Capturing the COVID Chronicles

The historians are collecting written accounts, photos and artifacts of the COVID pandemic, including these face masks and colored paper hearts families displayed in their windows.

Nancy Edmonds Hanson

Only a few years ago, the historians of Clay County were sifting their collection for century-old evidence of the greatest pandemic in the country’s history. Now they find themselves capturing echoes – grabbing memories and artifacts of another worldwide pandemic that their counterparts will someday study and interpret themselves.

History is being made right now on the fly, and the Historical and Cultural Society of Clay County has made it its mission to chronicle it. “We’re looking for memories that are being made right now,” says Markus Krueger, program director for the history unit headquartered in Moorhead’s Hjemkomst Center. That archive has already begun to grow, with photographs, homemade masks and construction-paper hearts families plastered on their front windows as the pandemic emerged last March. Too, the historians welcome written reflections, from the poetry of a faithful supporter in Felton to the detailed account of the medical crisis prepared by board president Vijay Gaba, M.D., who has been in the thick of it.

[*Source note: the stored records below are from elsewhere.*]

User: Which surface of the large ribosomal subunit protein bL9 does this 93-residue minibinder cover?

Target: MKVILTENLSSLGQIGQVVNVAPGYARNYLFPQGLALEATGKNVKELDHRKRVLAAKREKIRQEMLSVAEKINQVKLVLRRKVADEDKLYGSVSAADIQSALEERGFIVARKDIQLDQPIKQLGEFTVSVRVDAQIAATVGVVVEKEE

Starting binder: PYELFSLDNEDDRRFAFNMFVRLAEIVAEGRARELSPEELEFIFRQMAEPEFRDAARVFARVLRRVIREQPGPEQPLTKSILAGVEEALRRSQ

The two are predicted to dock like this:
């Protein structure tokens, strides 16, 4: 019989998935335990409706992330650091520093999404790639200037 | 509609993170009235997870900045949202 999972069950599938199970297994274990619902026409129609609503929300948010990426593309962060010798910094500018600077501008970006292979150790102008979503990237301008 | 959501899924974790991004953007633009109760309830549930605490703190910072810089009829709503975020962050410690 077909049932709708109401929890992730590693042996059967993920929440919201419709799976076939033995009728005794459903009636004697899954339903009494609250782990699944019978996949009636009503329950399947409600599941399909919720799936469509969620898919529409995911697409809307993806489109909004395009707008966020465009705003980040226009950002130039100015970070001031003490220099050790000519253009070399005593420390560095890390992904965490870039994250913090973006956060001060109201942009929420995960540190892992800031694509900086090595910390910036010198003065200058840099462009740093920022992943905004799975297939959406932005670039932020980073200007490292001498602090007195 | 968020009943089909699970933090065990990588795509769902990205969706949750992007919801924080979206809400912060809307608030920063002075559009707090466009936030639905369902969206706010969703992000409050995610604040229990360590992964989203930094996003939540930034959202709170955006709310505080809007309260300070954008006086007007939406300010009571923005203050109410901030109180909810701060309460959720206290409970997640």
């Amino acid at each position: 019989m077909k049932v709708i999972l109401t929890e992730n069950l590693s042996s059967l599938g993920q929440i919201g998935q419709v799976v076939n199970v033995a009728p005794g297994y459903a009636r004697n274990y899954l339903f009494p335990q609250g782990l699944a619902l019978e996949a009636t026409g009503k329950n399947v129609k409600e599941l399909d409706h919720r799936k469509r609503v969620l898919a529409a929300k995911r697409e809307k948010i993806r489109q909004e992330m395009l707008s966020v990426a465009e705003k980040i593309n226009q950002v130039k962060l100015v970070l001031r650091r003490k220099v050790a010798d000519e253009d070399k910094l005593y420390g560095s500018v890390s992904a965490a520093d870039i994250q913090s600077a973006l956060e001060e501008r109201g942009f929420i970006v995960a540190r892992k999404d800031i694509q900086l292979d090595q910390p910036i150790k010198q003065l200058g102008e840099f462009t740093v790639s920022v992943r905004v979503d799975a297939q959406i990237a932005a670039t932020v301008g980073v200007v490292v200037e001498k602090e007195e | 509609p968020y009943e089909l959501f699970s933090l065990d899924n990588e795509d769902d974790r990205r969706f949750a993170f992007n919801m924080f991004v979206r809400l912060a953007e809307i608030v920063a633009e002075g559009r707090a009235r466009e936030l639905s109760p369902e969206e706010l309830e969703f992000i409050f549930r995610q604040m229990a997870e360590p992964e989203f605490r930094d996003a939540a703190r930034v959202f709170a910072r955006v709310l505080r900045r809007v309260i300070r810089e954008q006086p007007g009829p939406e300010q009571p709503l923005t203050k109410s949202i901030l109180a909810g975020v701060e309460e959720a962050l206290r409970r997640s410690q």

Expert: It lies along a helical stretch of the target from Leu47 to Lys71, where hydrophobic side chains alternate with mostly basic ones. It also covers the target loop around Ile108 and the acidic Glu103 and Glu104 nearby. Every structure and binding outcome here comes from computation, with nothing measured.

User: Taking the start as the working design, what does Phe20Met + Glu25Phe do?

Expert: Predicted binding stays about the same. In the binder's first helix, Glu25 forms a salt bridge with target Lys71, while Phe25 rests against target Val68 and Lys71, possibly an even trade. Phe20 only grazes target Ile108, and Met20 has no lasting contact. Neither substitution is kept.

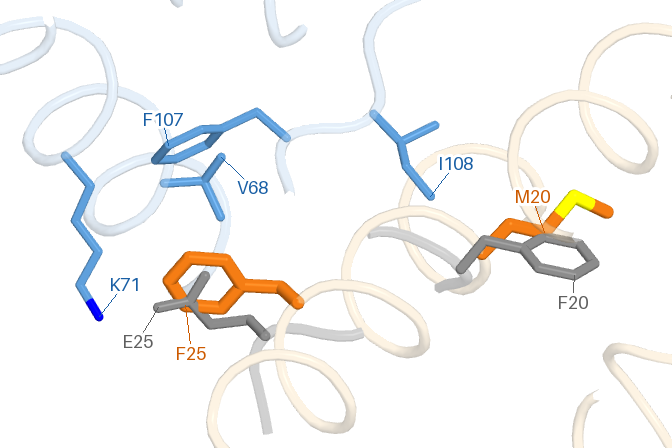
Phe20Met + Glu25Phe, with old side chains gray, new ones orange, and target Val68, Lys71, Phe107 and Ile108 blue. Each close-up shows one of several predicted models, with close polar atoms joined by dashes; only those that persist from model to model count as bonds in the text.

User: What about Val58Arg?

But as the COVID crisis approaches its first 12-month anniversary, Markus and his colleagues hope for much more. “Maybe someone can share a certain mask with the story behind it, or tell us about their family’s experience with virtual schooling at home,” he muses. “Things that seem commonplace today can carry significance and meaning someday for generations who have not lived through this.”

He suggests that whoever has a tale to tell or an artifact to share contact any member of the HCSCC staff to talk it over.

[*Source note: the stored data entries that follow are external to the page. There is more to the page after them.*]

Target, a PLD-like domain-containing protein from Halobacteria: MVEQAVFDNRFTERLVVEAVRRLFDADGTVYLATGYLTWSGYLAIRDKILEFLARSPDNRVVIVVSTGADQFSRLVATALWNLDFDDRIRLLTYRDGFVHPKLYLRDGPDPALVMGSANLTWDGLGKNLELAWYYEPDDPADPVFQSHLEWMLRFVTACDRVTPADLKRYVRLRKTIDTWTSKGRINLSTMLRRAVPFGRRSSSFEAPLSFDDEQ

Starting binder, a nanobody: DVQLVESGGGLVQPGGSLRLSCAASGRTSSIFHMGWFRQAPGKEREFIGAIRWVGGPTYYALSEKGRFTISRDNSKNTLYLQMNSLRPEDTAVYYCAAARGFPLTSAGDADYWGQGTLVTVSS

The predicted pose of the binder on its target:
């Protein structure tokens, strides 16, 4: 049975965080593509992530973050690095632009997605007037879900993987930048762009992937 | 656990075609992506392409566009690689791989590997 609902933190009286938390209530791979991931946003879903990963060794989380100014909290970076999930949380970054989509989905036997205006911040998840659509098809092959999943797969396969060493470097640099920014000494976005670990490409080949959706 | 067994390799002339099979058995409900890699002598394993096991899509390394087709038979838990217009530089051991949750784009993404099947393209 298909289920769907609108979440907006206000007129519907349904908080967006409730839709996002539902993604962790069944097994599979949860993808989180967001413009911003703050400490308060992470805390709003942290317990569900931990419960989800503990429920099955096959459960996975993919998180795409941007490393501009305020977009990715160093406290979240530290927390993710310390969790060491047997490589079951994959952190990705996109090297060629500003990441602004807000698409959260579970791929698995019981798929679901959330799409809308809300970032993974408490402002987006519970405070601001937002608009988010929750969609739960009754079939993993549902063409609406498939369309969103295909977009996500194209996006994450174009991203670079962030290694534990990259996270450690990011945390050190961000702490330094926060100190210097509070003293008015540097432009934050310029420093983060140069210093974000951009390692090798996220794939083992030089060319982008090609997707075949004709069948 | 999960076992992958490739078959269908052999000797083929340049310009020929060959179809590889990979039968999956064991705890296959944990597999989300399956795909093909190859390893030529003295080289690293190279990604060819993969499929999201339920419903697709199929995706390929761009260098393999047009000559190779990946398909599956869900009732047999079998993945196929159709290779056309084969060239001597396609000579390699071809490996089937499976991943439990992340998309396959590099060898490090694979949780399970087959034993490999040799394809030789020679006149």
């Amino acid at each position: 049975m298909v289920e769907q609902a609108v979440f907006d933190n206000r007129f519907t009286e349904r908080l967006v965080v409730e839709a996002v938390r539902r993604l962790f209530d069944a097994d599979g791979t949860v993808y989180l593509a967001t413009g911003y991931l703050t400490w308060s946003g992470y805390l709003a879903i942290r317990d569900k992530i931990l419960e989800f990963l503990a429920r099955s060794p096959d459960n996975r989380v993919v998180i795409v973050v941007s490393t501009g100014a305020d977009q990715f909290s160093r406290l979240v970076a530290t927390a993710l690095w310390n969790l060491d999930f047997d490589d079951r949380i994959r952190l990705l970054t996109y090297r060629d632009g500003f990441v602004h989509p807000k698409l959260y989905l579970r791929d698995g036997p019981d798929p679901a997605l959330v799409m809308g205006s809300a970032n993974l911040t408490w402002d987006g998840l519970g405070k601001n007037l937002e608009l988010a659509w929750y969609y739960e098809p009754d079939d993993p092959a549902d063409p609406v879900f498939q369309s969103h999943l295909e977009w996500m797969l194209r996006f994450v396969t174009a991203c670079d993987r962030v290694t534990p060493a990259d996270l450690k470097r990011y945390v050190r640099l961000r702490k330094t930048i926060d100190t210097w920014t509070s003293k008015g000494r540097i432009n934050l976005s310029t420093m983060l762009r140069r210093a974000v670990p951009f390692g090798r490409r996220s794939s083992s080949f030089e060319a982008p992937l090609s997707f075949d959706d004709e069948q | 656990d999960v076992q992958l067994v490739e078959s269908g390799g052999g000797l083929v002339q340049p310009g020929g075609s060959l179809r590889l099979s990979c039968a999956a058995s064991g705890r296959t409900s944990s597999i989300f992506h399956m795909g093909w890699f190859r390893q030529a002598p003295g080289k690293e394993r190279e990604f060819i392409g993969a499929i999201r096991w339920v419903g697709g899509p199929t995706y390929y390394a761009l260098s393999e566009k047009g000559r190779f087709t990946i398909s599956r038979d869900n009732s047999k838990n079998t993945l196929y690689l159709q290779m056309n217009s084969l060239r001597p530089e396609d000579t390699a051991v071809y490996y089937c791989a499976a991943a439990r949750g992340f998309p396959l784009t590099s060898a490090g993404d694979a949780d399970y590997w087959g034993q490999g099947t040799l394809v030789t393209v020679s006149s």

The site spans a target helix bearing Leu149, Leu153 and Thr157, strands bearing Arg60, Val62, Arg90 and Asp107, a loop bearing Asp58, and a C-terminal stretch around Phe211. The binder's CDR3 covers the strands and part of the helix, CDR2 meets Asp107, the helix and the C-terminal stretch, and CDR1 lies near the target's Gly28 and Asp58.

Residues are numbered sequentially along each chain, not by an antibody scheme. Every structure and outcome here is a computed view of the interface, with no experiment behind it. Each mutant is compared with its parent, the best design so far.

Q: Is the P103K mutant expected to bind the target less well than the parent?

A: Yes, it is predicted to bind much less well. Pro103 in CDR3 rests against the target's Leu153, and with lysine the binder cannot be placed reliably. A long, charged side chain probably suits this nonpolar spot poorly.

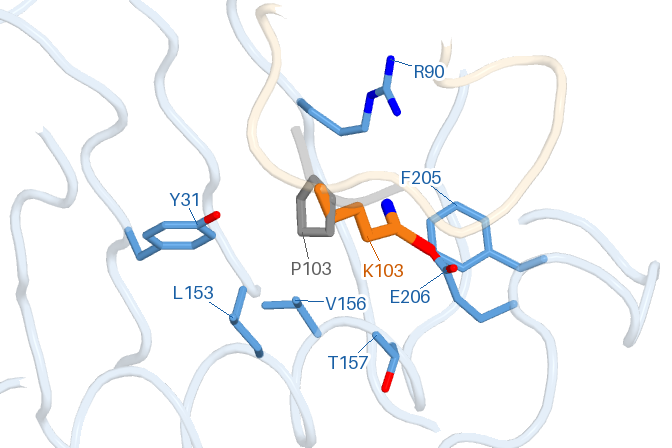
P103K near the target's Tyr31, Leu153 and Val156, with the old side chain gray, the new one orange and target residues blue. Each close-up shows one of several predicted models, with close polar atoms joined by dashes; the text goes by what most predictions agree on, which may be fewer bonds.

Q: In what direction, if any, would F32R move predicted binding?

Markus and his colleagues have some insight into what historians of the future will long to see. In recent years, they scoured their own collection for material for the major exhibit “War, Flu and Fear” that drew visitors to the main gallery from 2018 through last November. The exhibition about Clay County’s experience with World War I and the concurrent worldwide Spanish Flu epidemic faced a couple of challenges during its heralded but foreshortened showing: Not only did the pandemic itself take place 15 years before the historical society was even founded … the governor’s emergency measures to contain COVID-19 in 2020 cut visitors to a trickle and then eliminated them entirely.

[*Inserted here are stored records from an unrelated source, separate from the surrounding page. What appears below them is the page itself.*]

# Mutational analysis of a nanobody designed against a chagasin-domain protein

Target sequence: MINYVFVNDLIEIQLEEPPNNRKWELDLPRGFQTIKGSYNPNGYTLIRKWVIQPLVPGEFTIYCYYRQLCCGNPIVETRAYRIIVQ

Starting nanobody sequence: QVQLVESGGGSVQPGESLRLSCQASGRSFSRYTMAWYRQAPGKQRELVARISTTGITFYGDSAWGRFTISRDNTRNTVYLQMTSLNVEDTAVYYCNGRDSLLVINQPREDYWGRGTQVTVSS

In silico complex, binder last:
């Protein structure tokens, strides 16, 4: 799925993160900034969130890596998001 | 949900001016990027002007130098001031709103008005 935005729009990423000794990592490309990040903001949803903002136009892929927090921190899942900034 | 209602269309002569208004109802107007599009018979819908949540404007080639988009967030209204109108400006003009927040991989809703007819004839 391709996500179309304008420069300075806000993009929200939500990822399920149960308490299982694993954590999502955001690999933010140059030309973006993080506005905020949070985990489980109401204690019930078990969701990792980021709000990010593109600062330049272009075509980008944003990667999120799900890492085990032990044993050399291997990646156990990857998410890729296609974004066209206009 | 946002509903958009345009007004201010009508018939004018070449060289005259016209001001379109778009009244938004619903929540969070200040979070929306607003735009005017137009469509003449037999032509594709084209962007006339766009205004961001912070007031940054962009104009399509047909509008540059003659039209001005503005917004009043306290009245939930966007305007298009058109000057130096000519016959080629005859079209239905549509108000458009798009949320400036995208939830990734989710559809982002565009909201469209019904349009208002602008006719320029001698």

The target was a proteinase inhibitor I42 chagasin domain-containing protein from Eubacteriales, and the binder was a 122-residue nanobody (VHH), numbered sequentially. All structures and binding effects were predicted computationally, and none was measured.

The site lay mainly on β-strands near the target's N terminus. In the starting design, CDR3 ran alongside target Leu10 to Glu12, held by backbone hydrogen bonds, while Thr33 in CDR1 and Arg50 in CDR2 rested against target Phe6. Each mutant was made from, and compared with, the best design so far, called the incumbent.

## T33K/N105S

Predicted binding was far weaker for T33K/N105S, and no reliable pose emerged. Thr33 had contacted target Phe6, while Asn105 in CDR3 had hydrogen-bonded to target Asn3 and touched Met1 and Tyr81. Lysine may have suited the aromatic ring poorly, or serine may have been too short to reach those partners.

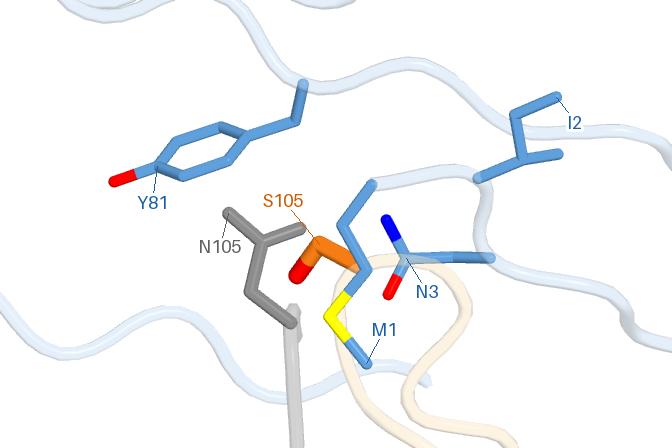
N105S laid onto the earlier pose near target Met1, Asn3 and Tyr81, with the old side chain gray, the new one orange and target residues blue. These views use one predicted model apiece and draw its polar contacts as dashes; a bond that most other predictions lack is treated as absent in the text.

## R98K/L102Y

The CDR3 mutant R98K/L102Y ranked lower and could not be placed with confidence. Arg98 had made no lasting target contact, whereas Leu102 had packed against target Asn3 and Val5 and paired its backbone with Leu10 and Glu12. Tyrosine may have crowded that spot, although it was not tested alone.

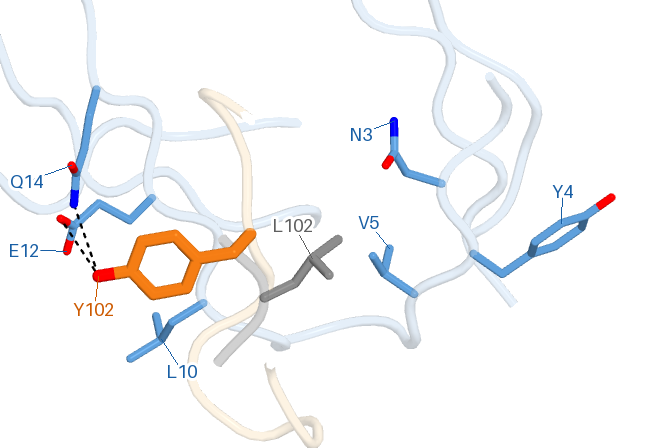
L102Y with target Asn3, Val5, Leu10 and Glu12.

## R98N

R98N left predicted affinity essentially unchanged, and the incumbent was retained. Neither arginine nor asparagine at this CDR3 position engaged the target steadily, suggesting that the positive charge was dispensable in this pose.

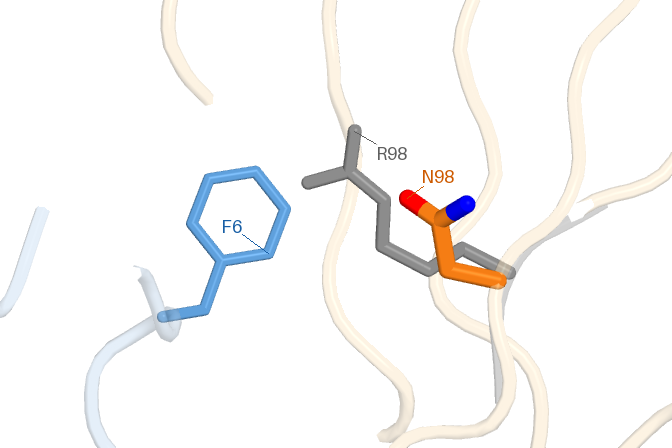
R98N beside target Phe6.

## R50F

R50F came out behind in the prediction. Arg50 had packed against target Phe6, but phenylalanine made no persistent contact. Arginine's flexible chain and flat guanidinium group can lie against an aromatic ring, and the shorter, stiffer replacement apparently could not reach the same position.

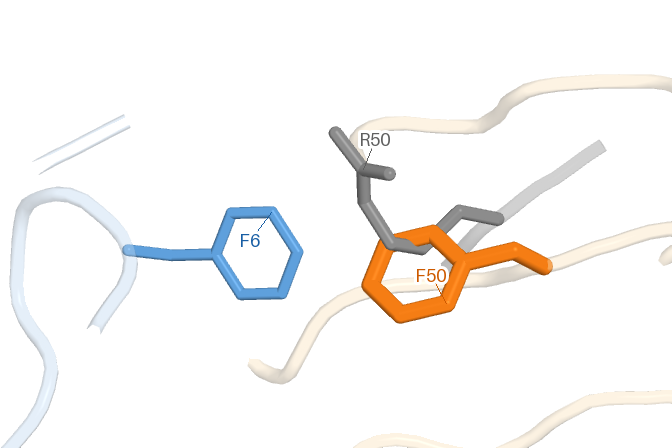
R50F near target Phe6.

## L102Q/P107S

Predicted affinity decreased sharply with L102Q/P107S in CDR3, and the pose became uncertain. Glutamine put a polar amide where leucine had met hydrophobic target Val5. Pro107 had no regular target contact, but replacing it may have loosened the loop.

The exhibition was originally slated to run through February. But in November, when the second shut-down of museums and other public venues locked the doors in November, the staff decided to call it quits. They took down the exhibit materials and stored them away. When the doors open again Monday, Feb. 1, visitors can view a new display featuring photographs taken by Farm Security Administration photographer Russell Lee.

In 1937 – about the same time HCSCC was getting off the ground – Lee spent months in Polk County and the surrounding area photographing the nascent sugarbeet industry. His photos depict the fields, the farmers and the migrant families who laid the groundwork for the region’s booming sugar industry today. The photos will be on display through March 14; the exhibition has been organized by Ken Mendez of the University of Crookston.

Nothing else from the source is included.